Prion diseases are transmissible neurodegenerative disorders that affect mammals, including humans. The central molecular event is the conversion of cellular prion glycoprotein, PrP(C), into a plethora of assemblies, PrP(Sc), associated with disease. Distinct phenotypes of disease led to the concept of prion strains, which are associated with distinct PrP(Sc) structures. However, the degree to which intra- and inter-strain PrP(Sc) heterogeneity contributes to disease pathogenesis remains unclear. Addressing this question requires the precise isolation and characterization of all PrP(Sc) subpopulations from the prion-infected brains. Until now, this has been challenging. We used asymmetric-flow field-flow fractionation (AF4) to isolate all PrP(Sc) subpopulations from brains of hamsters infected with three prion strains: Hyper (HY) and 263K, which produce almost identical phenotypes, and Drowsy (DY), a strain with a distinct presentation.

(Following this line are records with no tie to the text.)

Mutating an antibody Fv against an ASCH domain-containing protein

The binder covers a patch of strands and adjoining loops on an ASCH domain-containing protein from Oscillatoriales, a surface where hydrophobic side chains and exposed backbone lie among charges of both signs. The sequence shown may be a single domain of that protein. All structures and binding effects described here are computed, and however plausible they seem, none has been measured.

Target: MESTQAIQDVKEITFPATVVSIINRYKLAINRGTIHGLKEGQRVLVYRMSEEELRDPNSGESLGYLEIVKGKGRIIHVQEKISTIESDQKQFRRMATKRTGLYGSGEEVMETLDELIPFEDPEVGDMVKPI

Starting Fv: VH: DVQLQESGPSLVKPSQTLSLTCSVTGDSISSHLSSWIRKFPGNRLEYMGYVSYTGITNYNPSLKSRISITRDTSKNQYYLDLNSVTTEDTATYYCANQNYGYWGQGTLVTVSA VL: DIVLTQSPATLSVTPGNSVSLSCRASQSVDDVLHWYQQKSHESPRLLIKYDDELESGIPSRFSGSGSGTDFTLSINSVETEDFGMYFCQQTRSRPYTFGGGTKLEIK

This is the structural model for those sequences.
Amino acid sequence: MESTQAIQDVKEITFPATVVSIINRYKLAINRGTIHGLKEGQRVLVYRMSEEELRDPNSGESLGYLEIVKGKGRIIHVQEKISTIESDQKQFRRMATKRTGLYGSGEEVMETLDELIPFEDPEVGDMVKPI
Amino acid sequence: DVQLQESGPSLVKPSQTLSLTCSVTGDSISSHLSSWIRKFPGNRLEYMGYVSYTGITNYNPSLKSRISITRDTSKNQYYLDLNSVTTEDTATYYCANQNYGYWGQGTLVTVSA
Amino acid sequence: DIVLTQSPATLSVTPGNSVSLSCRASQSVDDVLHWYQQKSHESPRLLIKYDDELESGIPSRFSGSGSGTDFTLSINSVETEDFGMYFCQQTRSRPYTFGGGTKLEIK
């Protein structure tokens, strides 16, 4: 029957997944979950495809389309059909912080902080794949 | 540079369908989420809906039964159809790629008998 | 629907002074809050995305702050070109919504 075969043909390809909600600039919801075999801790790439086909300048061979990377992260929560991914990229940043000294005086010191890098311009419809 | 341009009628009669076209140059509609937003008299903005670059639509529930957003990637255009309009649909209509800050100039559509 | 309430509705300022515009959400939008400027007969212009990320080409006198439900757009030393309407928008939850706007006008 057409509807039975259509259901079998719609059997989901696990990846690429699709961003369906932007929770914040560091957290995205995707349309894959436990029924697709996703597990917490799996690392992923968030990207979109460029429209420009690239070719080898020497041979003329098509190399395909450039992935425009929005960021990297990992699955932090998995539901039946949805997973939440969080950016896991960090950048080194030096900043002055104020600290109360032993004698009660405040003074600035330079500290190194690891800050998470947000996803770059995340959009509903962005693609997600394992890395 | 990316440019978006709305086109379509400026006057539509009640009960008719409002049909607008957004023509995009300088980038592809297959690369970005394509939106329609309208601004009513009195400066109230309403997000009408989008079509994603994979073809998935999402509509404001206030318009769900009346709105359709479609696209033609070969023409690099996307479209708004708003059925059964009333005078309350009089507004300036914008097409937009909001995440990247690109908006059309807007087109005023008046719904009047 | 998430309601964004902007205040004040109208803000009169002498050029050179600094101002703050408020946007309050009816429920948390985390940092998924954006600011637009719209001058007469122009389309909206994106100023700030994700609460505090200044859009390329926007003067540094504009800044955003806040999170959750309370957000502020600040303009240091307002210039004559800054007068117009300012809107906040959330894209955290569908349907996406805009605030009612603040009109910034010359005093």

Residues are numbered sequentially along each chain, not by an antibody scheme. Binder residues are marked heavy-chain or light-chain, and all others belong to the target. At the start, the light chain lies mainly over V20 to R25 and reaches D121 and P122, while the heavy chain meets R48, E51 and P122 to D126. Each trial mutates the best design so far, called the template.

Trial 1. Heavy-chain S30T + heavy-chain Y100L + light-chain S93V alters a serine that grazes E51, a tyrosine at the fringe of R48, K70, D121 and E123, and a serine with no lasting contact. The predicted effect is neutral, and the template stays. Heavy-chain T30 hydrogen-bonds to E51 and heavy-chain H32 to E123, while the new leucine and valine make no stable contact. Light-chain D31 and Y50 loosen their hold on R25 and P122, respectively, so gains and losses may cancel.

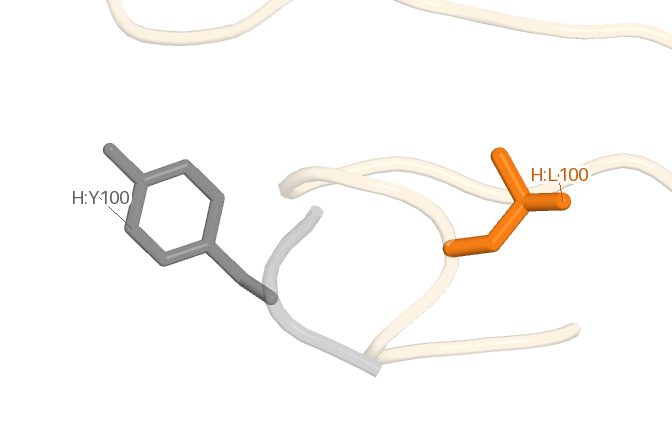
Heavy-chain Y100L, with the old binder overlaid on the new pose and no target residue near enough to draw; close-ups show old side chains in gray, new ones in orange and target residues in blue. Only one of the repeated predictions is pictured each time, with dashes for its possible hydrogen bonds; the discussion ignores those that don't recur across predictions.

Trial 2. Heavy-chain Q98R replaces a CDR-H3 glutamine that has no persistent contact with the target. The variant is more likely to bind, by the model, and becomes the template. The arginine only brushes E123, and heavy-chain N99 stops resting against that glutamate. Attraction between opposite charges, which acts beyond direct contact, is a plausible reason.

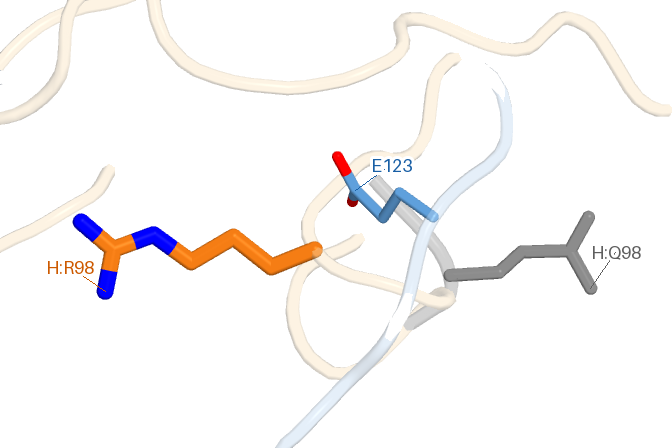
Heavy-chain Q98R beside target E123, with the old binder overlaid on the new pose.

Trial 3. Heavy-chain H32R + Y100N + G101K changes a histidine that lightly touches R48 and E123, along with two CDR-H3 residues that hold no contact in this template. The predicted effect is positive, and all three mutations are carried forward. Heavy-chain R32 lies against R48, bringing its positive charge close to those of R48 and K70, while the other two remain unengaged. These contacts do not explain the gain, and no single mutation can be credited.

In-line dynamic and multi-angle light scattering (DLS/MALS) data provided accurate measurements of particle sizes and estimation of the shape and number of PrP(Sc) particles. We found that each strain had a continuum of PrP(Sc) assemblies, with strong correlation between PrP(Sc) quaternary structure and phenotype. HY and 263K were enriched with large, protease-resistant PrP(Sc) aggregates, whereas DY consisted primarily of smaller, more protease-sensitive aggregates. For all strains, a transition from protease-sensitive to protease-resistant PrP(Sc) took place at a hydrodynamic radius (R(h)) of 15 nm and was accompanied by a change in glycosylation and seeding activity. Our results show that the combination of AF4 with in-line MALS/DLS is a powerful tool for analyzing PrP(Sc) subpopulations and demonstrate that while PrP(Sc) quaternary structure is a major contributor to PrP(Sc) structural heterogeneity, a fundamental change, likely in secondary/tertiary structure, prevents PrP(Sc) particles from maintaining proteinase K resistance below an R(h) of 15 nm, regardless of strain. This results in two biochemically distinctive subpopulations, the proportion, seeding activity, and stability of which correlate with prion strain phenotype.